══ MATERIALS PROVIDED ══
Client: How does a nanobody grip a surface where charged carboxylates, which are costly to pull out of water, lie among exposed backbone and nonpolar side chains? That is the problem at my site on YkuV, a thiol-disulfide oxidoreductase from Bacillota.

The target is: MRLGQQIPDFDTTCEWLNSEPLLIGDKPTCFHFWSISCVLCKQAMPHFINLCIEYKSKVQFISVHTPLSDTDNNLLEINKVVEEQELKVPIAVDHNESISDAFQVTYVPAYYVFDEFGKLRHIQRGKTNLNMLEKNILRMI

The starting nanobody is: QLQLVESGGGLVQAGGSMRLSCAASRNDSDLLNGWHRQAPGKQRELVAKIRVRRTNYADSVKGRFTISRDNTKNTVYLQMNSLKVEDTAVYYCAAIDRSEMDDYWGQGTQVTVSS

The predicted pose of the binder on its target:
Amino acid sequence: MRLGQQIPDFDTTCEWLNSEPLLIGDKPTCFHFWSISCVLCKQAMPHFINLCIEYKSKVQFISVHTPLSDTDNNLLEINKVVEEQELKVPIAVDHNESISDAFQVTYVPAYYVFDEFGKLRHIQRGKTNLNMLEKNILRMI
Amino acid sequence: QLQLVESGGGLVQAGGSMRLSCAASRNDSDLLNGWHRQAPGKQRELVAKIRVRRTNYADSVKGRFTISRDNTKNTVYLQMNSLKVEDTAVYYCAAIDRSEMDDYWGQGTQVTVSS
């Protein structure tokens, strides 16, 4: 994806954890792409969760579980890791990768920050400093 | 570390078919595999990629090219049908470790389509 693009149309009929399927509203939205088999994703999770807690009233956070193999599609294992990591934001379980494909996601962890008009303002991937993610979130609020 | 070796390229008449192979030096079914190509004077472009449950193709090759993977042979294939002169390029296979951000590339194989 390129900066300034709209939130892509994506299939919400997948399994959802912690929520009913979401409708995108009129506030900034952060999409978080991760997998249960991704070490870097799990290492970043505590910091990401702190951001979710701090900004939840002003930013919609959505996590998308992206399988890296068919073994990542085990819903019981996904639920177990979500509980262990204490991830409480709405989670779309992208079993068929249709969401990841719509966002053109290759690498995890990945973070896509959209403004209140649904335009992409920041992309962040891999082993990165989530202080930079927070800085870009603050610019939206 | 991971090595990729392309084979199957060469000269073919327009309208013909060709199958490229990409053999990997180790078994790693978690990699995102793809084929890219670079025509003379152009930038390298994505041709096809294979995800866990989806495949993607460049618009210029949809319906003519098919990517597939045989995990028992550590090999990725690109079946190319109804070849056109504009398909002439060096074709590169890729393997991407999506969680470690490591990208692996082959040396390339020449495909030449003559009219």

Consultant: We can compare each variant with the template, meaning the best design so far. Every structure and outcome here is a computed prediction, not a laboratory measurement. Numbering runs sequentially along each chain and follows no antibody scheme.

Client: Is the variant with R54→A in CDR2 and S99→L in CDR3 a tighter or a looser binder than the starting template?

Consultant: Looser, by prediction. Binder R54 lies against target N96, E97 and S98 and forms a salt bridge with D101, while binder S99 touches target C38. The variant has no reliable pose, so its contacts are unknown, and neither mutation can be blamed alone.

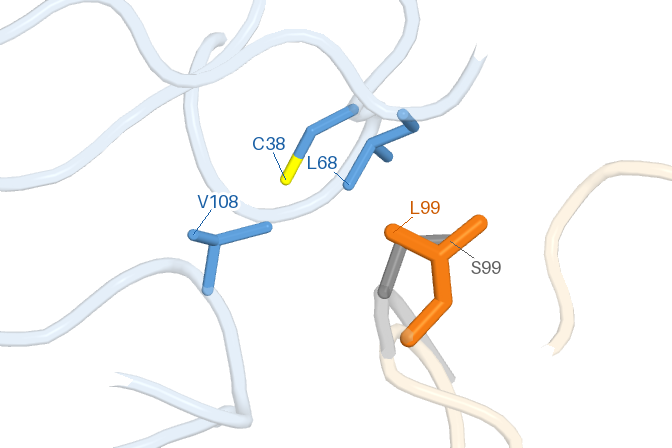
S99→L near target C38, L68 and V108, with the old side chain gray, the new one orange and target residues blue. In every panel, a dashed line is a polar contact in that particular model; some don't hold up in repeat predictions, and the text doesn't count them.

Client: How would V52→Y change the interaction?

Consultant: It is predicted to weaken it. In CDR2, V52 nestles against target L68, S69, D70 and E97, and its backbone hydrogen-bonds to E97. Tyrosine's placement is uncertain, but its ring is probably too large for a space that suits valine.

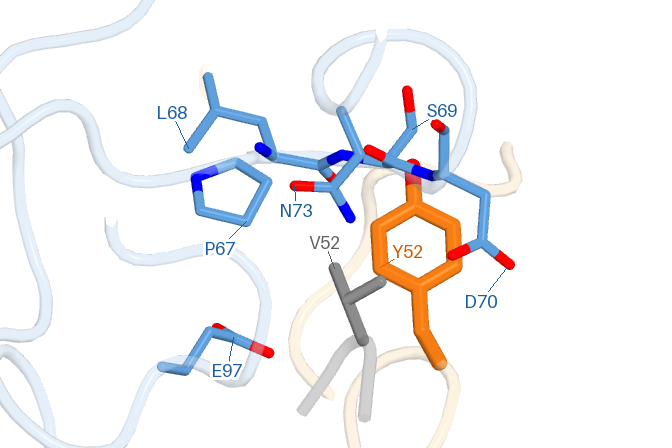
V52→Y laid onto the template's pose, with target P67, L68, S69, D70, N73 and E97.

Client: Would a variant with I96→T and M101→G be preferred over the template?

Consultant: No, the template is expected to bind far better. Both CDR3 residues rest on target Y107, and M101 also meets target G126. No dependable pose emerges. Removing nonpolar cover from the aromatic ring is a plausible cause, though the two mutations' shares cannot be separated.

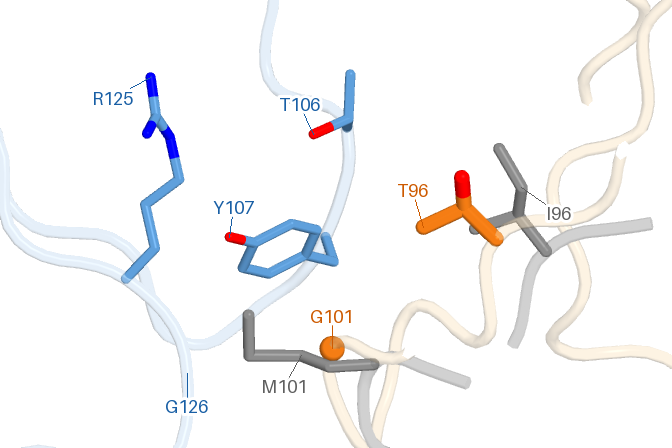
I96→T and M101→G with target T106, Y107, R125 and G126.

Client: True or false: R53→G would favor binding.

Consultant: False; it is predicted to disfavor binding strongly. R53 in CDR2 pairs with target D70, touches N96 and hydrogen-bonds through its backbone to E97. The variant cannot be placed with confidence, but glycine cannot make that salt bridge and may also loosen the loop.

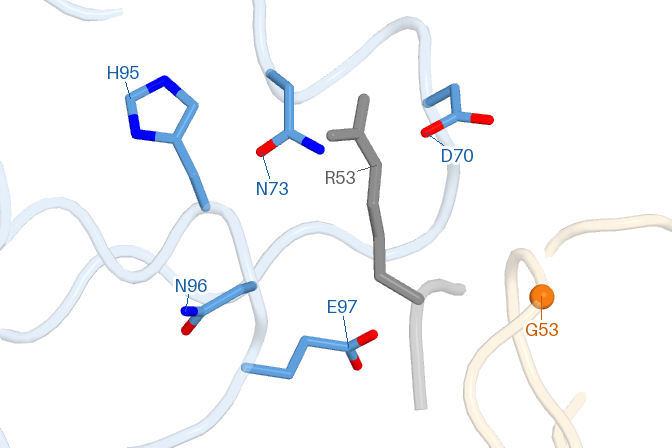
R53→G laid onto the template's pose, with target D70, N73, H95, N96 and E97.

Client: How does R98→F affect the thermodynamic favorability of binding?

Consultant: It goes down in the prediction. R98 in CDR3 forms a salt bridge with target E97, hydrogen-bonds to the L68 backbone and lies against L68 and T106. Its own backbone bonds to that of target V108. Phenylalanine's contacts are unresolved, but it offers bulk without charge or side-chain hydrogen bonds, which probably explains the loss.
═══
» TASK INSTRUCTIONS:
The entries above are to be printed again word for word, with every picture removed.

» SOLUTION FOR THIS TASK:
Client: How does a nanobody grip a surface where charged carboxylates, which are costly to pull out of water, lie among exposed backbone and nonpolar side chains? That is the problem at my site on YkuV, a thiol-disulfide oxidoreductase from Bacillota.

The target is: MRLGQQIPDFDTTCEWLNSEPLLIGDKPTCFHFWSISCVLCKQAMPHFINLCIEYKSKVQFISVHTPLSDTDNNLLEINKVVEEQELKVPIAVDHNESISDAFQVTYVPAYYVFDEFGKLRHIQRGKTNLNMLEKNILRMI

The starting nanobody is: QLQLVESGGGLVQAGGSMRLSCAASRNDSDLLNGWHRQAPGKQRELVAKIRVRRTNYADSVKGRFTISRDNTKNTVYLQMNSLKVEDTAVYYCAAIDRSEMDDYWGQGTQVTVSS

The predicted pose of the binder on its target:
Amino acid sequence: MRLGQQIPDFDTTCEWLNSEPLLIGDKPTCFHFWSISCVLCKQAMPHFINLCIEYKSKVQFISVHTPLSDTDNNLLEINKVVEEQELKVPIAVDHNESISDAFQVTYVPAYYVFDEFGKLRHIQRGKTNLNMLEKNILRMI
Amino acid sequence: QLQLVESGGGLVQAGGSMRLSCAASRNDSDLLNGWHRQAPGKQRELVAKIRVRRTNYADSVKGRFTISRDNTKNTVYLQMNSLKVEDTAVYYCAAIDRSEMDDYWGQGTQVTVSS
């Protein structure tokens, strides 16, 4: 994806954890792409969760579980890791990768920050400093 | 570390078919595999990629090219049908470790389509 693009149309009929399927509203939205088999994703999770807690009233956070193999599609294992990591934001379980494909996601962890008009303002991937993610979130609020 | 070796390229008449192979030096079914190509004077472009449950193709090759993977042979294939002169390029296979951000590339194989 390129900066300034709209939130892509994506299939919400997948399994959802912690929520009913979401409708995108009129506030900034952060999409978080991760997998249960991704070490870097799990290492970043505590910091990401702190951001979710701090900004939840002003930013919609959505996590998308992206399988890296068919073994990542085990819903019981996904639920177990979500509980262990204490991830409480709405989670779309992208079993068929249709969401990841719509966002053109290759690498995890990945973070896509959209403004209140649904335009992409920041992309962040891999082993990165989530202080930079927070800085870009603050610019939206 | 991971090595990729392309084979199957060469000269073919327009309208013909060709199958490229990409053999990997180790078994790693978690990699995102793809084929890219670079025509003379152009930038390298994505041709096809294979995800866990989806495949993607460049618009210029949809319906003519098919990517597939045989995990028992550590090999990725690109079946190319109804070849056109504009398909002439060096074709590169890729393997991407999506969680470690490591990208692996082959040396390339020449495909030449003559009219």

Consultant: We can compare each variant with the template, meaning the best design so far. Every structure and outcome here is a computed prediction, not a laboratory measurement. Numbering runs sequentially along each chain and follows no antibody scheme.

Client: Is the variant with R54→A in CDR2 and S99→L in CDR3 a tighter or a looser binder than the starting template?

Consultant: Looser, by prediction. Binder R54 lies against target N96, E97 and S98 and forms a salt bridge with D101, while binder S99 touches target C38. The variant has no reliable pose, so its contacts are unknown, and neither mutation can be blamed alone.

S99→L near target C38, L68 and V108, with the old side chain gray, the new one orange and target residues blue. In every panel, a dashed line is a polar contact in that particular model; some don't hold up in repeat predictions, and the text doesn't count them.

Client: How would V52→Y change the interaction?

Consultant: It is predicted to weaken it. In CDR2, V52 nestles against target L68, S69, D70 and E97, and its backbone hydrogen-bonds to E97. Tyrosine's placement is uncertain, but its ring is probably too large for a space that suits valine.

V52→Y laid onto the template's pose, with target P67, L68, S69, D70, N73 and E97.

Client: Would a variant with I96→T and M101→G be preferred over the template?

Consultant: No, the template is expected to bind far better. Both CDR3 residues rest on target Y107, and M101 also meets target G126. No dependable pose emerges. Removing nonpolar cover from the aromatic ring is a plausible cause, though the two mutations' shares cannot be separated.

I96→T and M101→G with target T106, Y107, R125 and G126.

Client: True or false: R53→G would favor binding.

Consultant: False; it is predicted to disfavor binding strongly. R53 in CDR2 pairs with target D70, touches N96 and hydrogen-bonds through its backbone to E97. The variant cannot be placed with confidence, but glycine cannot make that salt bridge and may also loosen the loop.

R53→G laid onto the template's pose, with target D70, N73, H95, N96 and E97.

Client: How does R98→F affect the thermodynamic favorability of binding?

Consultant: It goes down in the prediction. R98 in CDR3 forms a salt bridge with target E97, hydrogen-bonds to the L68 backbone and lies against L68 and T106. Its own backbone bonds to that of target V108. Phenylalanine's contacts are unresolved, but it offers bulk without charge or side-chain hydrogen bonds, which probably explains the loss.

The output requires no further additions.